Sprechen wir Anglodeutsch?

As I wade daily in the verbal streams that flow through Medialand, English seems to be getting more Germanic every day. Not that German is conquering English; overwhelmingly, English vocabulary is crowding into German, as into many other languages. For instance, when I spoke with Tom Bonfiglio of the University of Richmond in Virginia, he talked of "neue Anglodeutsch," a blend of German and American words that is widely used, especially in northern Germany, especially in computers and technology.

He gave as an example the term hypercard, a kind of software package. He demonstrated its pronunciation, giving it an accent that sounded lost somewhere over the North Atlantic.

There are a handful of German expressions in vogue in English now: "Uber," without its umlaut, as in "Ubermom," perhaps a more heroic (more Valkyrie-like?) equivalent of "supermom." Bonfiglio told of a colleague who reported finding a teaching job in the "Uber-suburbs," the spiffy ones. Then there's Fahrvergnügen, pleasure in driving, which Volkswagen tried and largely failed to graft onto English.

While the influence of contemporary German on modern English is limited, Bonfiglio noted, there's plenty of evidence of the "persistence of a Germanic substrate in English." You might say, he suggested, that "English is rediscovering its Germanic roots." Consider compound adjectives like "cable-ready," "age-appropriate" or "gender-specific"; the words are English but the structure is very Germanic. The Romance languages express concepts like this with phrases like "ready for cable" or "appropriate for his age."

German is famous for its long words. Of them Mark Twain wrote, in his essay, "The Awful German Language," "These things are not words, they are alphabetical processions." But English does the same thing, just with different punctuation.

Bonfiglio pointed out: "The second baseman's baseball mitt," he said, improvising an example, "is basically all one compound term."

Both languages tend to pile up modifiers in front of nouns. And for informal speakers of both languages, a preposition is a word it's perfectly all right to end a sentence with. Temporal nuances are important to both, as well.

"Germans like to be oriented in time," says Klaus Jaeger, professor of German at Juniata College in Pennsylvania. So, it seems, do modern English speakers. I see a tendency to press temporal adverbs into service to modify nouns: "In 1981, then-President Reagan said such and such," for instance. In an earlier time, we might have assumed that "1981" took care of the "then" part of it.

But German has a nifty set of adjectives that cover a broad range of time relationships - the verbal equivalent of those deluxe sets of wrenches ("32 pieces!") for sale on eBay.

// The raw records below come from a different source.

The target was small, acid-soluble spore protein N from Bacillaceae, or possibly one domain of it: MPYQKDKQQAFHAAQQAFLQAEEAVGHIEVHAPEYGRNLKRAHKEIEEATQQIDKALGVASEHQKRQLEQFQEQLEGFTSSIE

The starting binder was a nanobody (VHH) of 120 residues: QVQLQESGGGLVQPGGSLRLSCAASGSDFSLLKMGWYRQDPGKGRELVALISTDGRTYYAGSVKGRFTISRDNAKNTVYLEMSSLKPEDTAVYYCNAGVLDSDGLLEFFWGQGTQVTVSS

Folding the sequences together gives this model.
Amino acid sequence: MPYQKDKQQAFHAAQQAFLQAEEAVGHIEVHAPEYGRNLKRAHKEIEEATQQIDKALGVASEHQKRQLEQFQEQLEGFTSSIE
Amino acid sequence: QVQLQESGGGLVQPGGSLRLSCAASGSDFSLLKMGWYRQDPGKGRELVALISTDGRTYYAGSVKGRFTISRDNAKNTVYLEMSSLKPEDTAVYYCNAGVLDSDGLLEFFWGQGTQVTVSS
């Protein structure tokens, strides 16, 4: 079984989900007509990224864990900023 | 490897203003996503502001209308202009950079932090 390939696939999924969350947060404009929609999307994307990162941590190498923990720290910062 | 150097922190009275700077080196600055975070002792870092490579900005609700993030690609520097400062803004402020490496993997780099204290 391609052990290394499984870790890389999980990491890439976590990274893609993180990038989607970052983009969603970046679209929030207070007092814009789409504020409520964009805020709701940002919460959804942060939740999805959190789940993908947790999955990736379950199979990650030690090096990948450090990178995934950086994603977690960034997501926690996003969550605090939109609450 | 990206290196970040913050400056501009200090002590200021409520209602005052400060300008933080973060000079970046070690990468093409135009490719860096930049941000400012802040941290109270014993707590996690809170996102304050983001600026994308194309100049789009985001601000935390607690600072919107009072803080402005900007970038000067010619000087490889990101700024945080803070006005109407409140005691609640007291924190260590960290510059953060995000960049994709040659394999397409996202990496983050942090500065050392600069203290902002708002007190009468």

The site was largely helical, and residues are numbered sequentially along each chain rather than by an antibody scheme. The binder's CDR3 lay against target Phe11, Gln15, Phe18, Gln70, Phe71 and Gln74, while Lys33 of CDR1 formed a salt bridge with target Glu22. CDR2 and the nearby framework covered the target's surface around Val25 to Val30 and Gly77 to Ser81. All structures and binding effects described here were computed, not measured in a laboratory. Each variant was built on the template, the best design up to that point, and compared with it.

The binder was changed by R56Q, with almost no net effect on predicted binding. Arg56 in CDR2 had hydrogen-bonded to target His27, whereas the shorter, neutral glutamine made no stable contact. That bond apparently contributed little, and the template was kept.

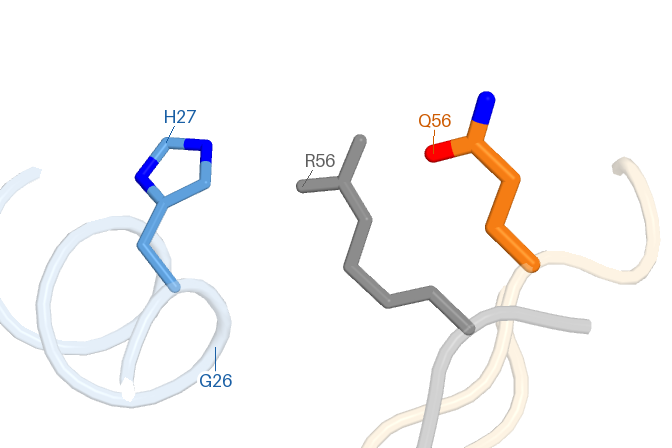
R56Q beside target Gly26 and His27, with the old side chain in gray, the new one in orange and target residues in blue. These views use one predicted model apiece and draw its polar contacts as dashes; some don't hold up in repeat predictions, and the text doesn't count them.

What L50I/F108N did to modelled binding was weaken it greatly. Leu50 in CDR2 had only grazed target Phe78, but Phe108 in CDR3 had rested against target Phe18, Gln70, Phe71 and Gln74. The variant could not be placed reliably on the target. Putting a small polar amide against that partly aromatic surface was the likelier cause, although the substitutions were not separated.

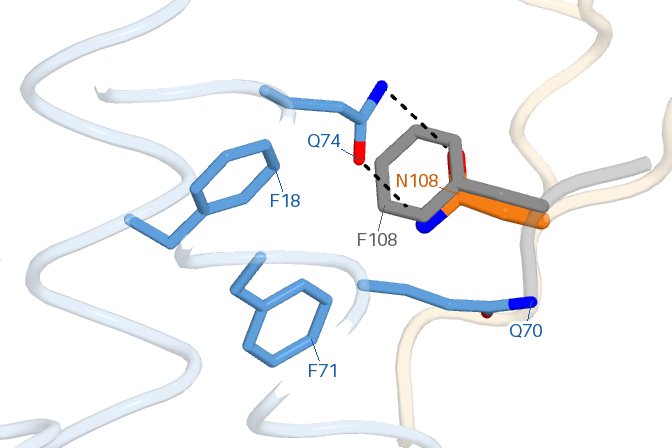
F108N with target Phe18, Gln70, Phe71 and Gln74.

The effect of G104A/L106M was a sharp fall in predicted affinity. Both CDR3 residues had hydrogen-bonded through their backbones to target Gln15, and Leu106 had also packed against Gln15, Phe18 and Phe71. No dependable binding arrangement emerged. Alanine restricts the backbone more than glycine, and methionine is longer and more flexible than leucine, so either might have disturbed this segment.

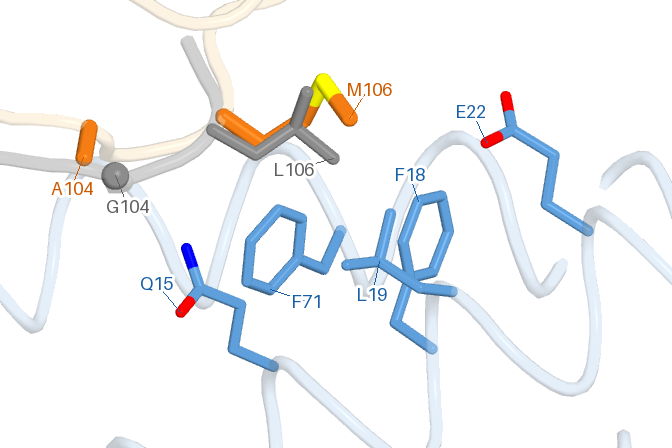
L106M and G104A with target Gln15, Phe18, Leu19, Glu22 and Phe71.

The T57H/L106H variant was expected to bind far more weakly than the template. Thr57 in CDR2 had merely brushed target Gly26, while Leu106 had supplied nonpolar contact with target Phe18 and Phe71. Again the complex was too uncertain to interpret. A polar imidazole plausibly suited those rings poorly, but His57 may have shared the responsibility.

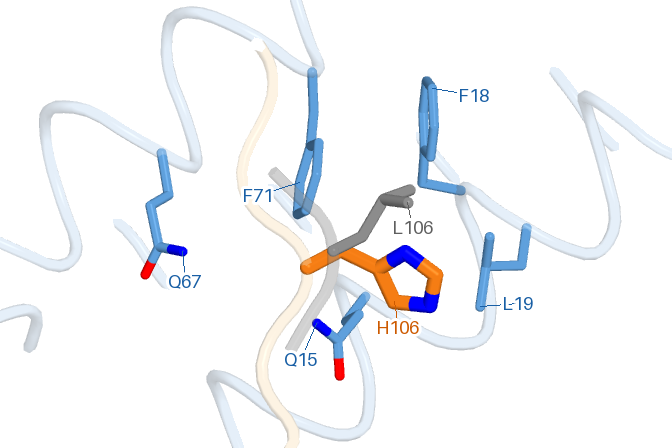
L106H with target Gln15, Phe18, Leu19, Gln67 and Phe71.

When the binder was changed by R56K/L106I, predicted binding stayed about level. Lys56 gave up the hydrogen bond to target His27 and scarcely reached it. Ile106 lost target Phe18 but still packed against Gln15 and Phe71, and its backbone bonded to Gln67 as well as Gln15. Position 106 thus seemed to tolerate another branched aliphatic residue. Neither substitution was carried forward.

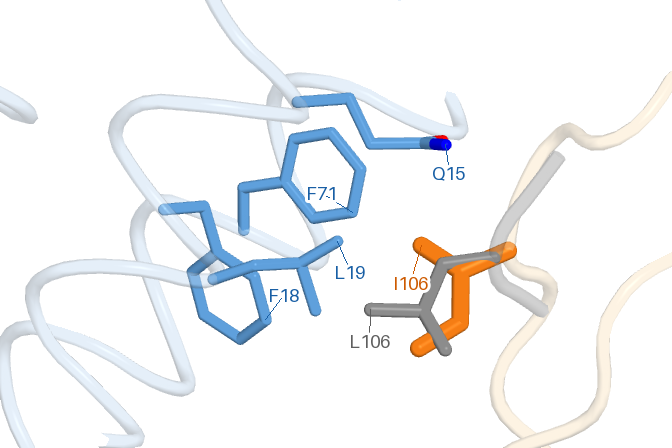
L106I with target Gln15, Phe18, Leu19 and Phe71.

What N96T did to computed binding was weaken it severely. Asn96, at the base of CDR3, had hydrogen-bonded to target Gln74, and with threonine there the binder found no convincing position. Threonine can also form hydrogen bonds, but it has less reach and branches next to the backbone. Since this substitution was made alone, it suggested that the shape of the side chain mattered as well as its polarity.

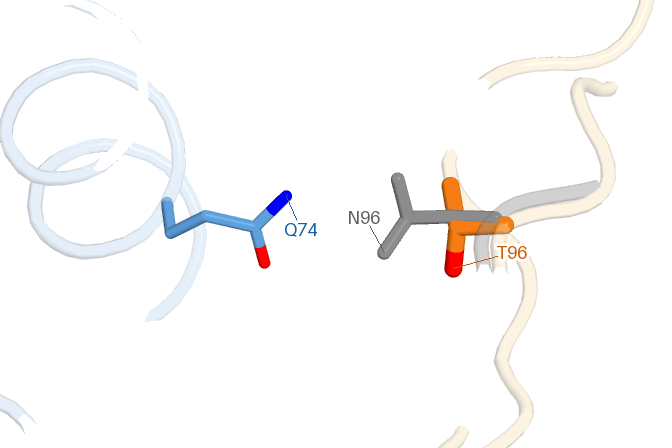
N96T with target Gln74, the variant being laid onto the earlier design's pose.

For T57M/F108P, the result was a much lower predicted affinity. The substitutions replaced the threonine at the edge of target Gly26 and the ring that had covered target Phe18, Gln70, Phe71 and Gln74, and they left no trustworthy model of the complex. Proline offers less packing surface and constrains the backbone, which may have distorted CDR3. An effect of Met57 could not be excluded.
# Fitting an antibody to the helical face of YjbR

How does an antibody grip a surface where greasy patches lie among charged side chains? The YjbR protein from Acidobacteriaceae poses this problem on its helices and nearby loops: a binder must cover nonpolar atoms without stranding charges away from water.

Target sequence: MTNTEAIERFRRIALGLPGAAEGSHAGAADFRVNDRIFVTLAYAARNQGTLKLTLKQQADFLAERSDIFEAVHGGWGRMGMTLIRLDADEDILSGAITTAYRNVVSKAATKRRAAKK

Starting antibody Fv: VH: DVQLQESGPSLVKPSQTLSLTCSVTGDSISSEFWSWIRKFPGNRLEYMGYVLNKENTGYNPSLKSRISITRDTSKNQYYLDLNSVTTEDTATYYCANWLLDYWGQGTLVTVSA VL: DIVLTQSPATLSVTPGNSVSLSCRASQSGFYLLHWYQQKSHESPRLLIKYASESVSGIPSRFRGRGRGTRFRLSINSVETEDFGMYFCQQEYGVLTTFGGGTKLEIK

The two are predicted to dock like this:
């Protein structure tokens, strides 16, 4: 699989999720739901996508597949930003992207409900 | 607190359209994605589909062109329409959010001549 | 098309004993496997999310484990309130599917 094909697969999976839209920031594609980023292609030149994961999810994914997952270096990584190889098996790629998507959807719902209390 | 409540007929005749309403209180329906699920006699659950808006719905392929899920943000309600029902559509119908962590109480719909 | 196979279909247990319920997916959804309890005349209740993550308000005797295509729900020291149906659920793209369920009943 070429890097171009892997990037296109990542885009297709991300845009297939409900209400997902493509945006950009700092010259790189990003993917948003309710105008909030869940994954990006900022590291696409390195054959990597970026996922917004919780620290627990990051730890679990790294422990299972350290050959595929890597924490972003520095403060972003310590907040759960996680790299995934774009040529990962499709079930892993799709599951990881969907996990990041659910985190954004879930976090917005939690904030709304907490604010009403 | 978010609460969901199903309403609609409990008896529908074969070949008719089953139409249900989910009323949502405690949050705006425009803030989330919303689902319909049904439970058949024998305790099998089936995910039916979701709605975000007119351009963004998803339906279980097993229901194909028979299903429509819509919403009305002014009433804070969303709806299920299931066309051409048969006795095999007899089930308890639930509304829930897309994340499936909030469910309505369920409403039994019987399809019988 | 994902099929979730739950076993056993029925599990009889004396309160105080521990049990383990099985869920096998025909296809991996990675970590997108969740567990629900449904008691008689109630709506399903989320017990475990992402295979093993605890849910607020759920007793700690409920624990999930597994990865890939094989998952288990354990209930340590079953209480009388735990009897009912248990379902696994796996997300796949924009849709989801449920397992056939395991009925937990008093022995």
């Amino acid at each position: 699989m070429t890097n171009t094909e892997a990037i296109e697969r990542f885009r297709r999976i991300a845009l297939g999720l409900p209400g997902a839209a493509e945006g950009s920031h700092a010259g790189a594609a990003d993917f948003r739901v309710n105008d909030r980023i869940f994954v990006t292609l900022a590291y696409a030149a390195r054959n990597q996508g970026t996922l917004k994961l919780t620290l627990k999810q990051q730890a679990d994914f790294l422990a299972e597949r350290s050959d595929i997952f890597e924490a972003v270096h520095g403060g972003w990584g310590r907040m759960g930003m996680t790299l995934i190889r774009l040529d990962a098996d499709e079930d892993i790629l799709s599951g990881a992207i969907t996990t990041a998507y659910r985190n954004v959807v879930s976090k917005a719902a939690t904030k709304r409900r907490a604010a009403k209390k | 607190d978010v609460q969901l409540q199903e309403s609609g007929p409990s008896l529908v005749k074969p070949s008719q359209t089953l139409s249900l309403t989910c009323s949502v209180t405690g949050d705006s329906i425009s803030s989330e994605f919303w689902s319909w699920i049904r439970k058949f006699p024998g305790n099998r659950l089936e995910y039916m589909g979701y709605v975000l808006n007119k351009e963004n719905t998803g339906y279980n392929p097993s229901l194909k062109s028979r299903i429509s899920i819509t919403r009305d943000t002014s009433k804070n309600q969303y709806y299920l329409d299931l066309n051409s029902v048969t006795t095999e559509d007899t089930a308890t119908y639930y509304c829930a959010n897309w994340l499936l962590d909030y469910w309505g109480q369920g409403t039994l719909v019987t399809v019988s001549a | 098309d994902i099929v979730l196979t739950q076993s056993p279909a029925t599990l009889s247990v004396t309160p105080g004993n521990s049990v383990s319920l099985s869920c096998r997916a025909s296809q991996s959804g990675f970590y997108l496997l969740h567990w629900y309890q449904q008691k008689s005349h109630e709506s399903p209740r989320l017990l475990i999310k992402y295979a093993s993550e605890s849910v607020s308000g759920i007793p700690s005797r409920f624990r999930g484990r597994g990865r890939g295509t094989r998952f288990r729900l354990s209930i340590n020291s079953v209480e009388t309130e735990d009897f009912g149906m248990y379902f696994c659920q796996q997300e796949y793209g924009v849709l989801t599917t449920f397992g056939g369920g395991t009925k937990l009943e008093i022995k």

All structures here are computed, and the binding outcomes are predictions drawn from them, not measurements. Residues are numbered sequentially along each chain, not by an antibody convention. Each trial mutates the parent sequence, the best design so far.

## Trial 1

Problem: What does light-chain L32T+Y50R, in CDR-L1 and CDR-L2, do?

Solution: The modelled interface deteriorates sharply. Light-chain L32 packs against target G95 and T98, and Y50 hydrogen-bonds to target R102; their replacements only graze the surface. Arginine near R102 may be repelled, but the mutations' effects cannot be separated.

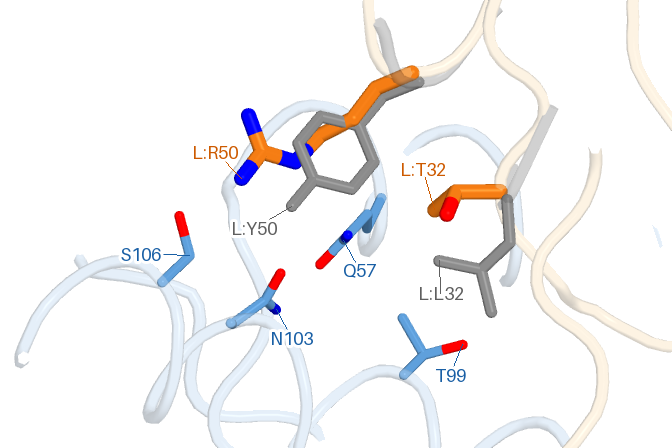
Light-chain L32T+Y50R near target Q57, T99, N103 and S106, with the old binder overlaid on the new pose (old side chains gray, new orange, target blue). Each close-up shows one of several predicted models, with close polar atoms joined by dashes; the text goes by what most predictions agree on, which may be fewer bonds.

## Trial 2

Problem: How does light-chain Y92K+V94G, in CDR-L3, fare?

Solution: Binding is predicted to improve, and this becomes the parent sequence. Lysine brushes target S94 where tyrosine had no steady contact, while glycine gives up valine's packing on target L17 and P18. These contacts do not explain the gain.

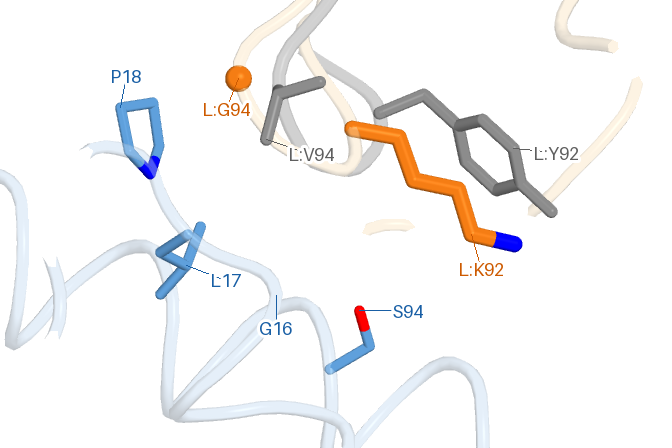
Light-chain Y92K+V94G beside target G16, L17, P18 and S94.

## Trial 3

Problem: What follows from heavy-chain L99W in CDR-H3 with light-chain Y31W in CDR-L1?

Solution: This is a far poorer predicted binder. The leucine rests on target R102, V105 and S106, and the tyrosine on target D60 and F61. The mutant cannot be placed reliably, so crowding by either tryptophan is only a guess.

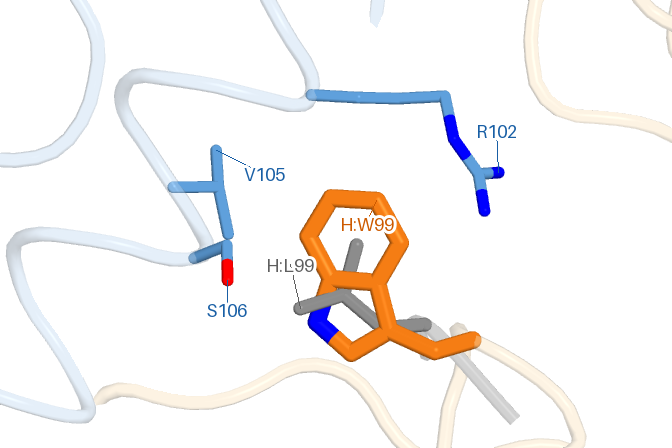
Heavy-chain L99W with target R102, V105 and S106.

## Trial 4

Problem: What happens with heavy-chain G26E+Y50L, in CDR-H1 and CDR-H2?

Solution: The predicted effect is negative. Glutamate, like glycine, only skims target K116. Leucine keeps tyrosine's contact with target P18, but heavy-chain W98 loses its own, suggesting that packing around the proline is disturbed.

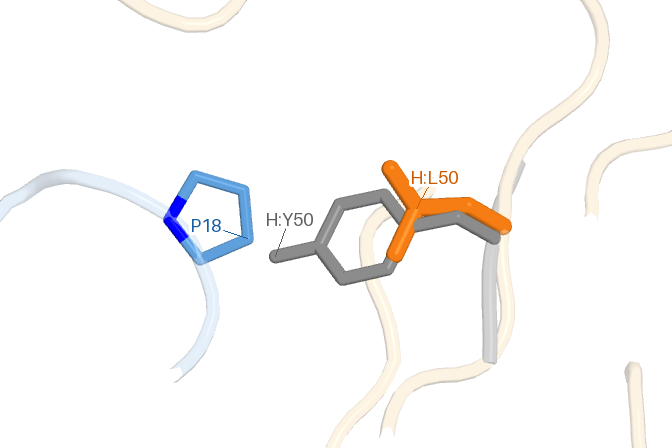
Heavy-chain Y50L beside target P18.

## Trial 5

These adjectives would come in extremely handy if you were, say, the gossip columnist for the East Overshoe Overview and wanted to explain a situation like this: "When she was a student, she went to Europe with her of-that-time boyfriend [damalig, 'her then-boyfriend,' some would say today], and it was very awkward when they ran into her of-former-time [ehemalig, even further back in the past] boyfriend at the Louvre. The relationship was never the same after that.

"In fact, at the luggage carousel at the end of the trip back, she made eye contact with somebody new, her after-that-time [nachmalig] husband - who is not to be confused with her now-husband [jetzig], to whom she's been happily married for 10 years now. He's a three-time [dreimalig] mayor of East Overshoe, and he's quite a guy - one of a kind [einmalig, literally 'one-time,' but figuratively 'unique']." If English were to acquire its own version of this particular toolkit, a 21st-century Mark Twain might someday write an essay called "The Awful English Language."